The results in this application note were obtained using the following conditions:
- Separation voltage
- +30 kV for cations
- –30 kV for anions
- Fused-silica from Polymicro Technologies
- Outer diameter = 360 μm
- Internal diameter = 25 μm
- Length = 65 cm
- Length to detector = 50 cm
- Injection: hydrodynamic 3 seconds at 50 mbar
- C4D settings
- Frequency = 1100 kHz
- Amplitude = 100 %
- Headstage gain ON
The 1mM LiCl, KNO3, Na2SO4 sample was diluted to 200 μM, 100 μM, 50 μM and 25 μM with the 0.5M acetic acid BGE.
- Ensure you have installed the latest version of PowerChrom software from Software Downloads
- Connect the computer to the C4D hardware, following the instructions in the manual (website registration required).
- Connect the C4D headstage to your instrument, following the instructions in the relevant Application Note
- Turn on the C4D hardware.
- Open the PowerChrom software.
- In the Easy Access window, shown in Figure 1., click Manual Run.
- In the Manual Sampling window, shown in Figure 2., click Hardware Settings.
- Set the following values in the Hardware Settings window, as shown in Figure 3.:
- Sampling speed = 20/s
- Channel 1: Input = Input 1, Range = 50 mV
- Channel 2: Input = Input 2, Range = 2 V
- Under Channel 1, click C4D Amplifier.
- Set the following values, as shown in Figure 4.:
- Range = 50 mV
- Low Pass= 5Hz
- Set the required values for Excitation Frequency and Amplitude, and set the Headstage Gain on or off. The optimum settings can be determined using C4D Profiler V2 Software. This is described in a separate application note.
- Inject your background electrolyte (BGE) into the capillary. This can done using the instrument’s controls. Alternatively, you can connect the headstage to the capillary outside the instrument, and manually inject the BGE into the capillary using a syringe connected to the capillary.
- Click Zero in the Offset box.
- Click OK to exit the C4D Amplifier window, and OK again to exit the Hardware Settings window.
- Click Start and enter a name for the file. Click Save.
- Click Inject, in the Manual Sampling box (shown in Figure 5.), when the sample is injected into the capillary.
- Click Stop, in the Manual Sampling box, when you have collected all of your peaks.
- Repeat steps 15, 16 and 17 for each blank, calibration standard and sample you wish to analyse.
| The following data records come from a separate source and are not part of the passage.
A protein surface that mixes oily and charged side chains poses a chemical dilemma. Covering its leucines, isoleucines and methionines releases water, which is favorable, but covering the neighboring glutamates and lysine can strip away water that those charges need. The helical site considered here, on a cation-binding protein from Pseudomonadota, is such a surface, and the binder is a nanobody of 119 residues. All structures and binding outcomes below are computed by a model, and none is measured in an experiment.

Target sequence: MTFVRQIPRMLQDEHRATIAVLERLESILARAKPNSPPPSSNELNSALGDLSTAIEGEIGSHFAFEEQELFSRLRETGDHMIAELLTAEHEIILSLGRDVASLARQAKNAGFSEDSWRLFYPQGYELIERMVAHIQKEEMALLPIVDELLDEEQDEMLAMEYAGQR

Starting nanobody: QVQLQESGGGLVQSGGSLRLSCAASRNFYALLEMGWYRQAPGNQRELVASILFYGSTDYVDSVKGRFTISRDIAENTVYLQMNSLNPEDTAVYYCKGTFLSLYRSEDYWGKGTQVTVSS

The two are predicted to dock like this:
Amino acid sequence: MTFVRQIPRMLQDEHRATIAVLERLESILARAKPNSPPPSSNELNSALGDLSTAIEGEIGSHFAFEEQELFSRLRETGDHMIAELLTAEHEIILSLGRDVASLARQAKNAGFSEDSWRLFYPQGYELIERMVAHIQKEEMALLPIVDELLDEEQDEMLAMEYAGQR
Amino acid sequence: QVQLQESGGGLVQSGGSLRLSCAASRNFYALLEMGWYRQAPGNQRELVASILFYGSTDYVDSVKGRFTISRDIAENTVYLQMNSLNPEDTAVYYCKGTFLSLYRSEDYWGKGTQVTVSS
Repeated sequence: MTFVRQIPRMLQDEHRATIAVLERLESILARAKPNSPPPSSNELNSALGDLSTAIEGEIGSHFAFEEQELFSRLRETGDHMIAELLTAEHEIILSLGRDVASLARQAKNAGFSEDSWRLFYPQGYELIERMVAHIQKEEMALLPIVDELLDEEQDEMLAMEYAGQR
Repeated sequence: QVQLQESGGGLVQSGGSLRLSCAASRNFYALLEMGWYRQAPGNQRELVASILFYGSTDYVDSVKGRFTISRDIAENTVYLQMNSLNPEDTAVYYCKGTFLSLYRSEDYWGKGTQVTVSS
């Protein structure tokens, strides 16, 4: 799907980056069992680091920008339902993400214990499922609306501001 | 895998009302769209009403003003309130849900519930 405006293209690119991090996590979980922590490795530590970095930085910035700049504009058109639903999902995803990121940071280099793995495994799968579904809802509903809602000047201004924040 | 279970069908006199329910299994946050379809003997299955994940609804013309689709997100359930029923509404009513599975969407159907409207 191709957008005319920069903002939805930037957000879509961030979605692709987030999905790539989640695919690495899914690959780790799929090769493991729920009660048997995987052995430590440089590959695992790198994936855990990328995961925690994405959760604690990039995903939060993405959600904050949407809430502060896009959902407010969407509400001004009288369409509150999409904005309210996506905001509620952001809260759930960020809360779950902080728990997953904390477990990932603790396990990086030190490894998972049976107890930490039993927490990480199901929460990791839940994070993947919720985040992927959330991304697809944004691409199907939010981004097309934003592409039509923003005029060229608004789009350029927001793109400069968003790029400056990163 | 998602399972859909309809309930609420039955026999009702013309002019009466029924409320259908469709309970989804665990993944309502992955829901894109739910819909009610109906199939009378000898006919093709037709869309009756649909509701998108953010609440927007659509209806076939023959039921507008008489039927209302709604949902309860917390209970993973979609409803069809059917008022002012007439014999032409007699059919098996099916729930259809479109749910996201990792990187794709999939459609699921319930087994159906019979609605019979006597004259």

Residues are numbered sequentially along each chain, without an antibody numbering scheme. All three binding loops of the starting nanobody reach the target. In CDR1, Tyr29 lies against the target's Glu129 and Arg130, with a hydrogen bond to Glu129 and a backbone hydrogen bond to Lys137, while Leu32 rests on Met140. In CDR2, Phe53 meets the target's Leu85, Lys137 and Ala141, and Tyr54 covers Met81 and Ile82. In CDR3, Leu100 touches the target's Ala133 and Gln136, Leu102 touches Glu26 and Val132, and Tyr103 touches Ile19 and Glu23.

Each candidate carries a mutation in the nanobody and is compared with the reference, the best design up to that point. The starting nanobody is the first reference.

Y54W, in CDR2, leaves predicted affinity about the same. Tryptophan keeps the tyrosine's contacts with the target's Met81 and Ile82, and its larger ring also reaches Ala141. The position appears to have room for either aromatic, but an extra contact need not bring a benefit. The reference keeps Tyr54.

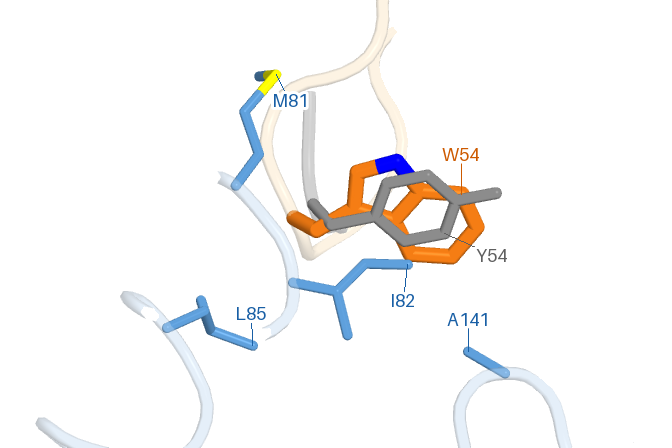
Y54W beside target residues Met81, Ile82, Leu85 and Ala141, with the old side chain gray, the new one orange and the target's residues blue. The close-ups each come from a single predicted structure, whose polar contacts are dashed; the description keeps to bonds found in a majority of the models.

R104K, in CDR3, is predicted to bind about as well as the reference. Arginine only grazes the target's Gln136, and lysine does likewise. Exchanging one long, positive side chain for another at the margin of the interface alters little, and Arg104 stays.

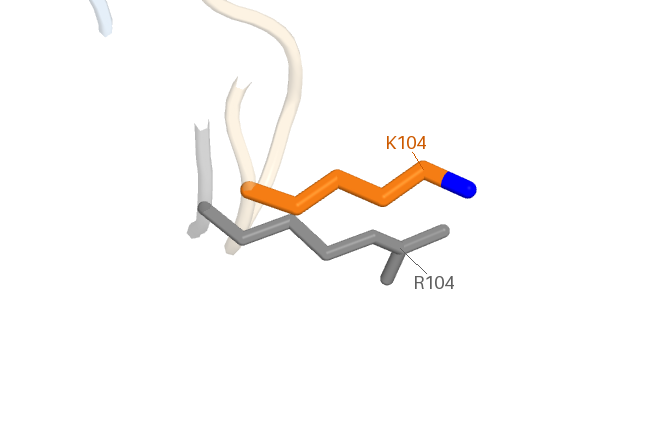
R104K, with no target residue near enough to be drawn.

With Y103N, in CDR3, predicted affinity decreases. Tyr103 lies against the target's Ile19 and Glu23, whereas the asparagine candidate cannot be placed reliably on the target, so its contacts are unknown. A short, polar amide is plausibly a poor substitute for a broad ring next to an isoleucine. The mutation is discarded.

- Analyse the data, by integrating the peaks and drawing a calibration graph, as shown in the PowerChrom software manual and screencast which you can download from www.edaq.com/screencasts.php
The electropherograms for the cations and anions are shown in Figure 6. and Figure 7, respectively. The calibration curves for potassium and chloride, shown in Figure 8., show good linearity.
For the analysis of the cations, three negative peaks are recorded. The peaks are negative because the three cations Li+, Na+ and K+ are less conductive than the H+ cation they are displacing in the background electrolyte. The electropherogram can be recorded with positive peaks (as in Figure 6) by selecting Invert in the C4D Amplifier window.
It is generally recommend to use a capillary with a small inner diameter such as 25 µm. Capillaries with larger inner diameters can lead to greater Joule heating and unstable baselines.
Dissolving in water leads to a difference in conductivity during loading, between the sample and the BGE in capillary. This produces an electrokinetic bias, where faster migrating compounds are introduced into the capillary in a greater quantity than slower migrating compounds.
If the volume of BGE in the EC20 Standard Test Solutions is not enough to rinse the capillary and perform the experiment, more 0.5M acetic acid can easily be made up by the user.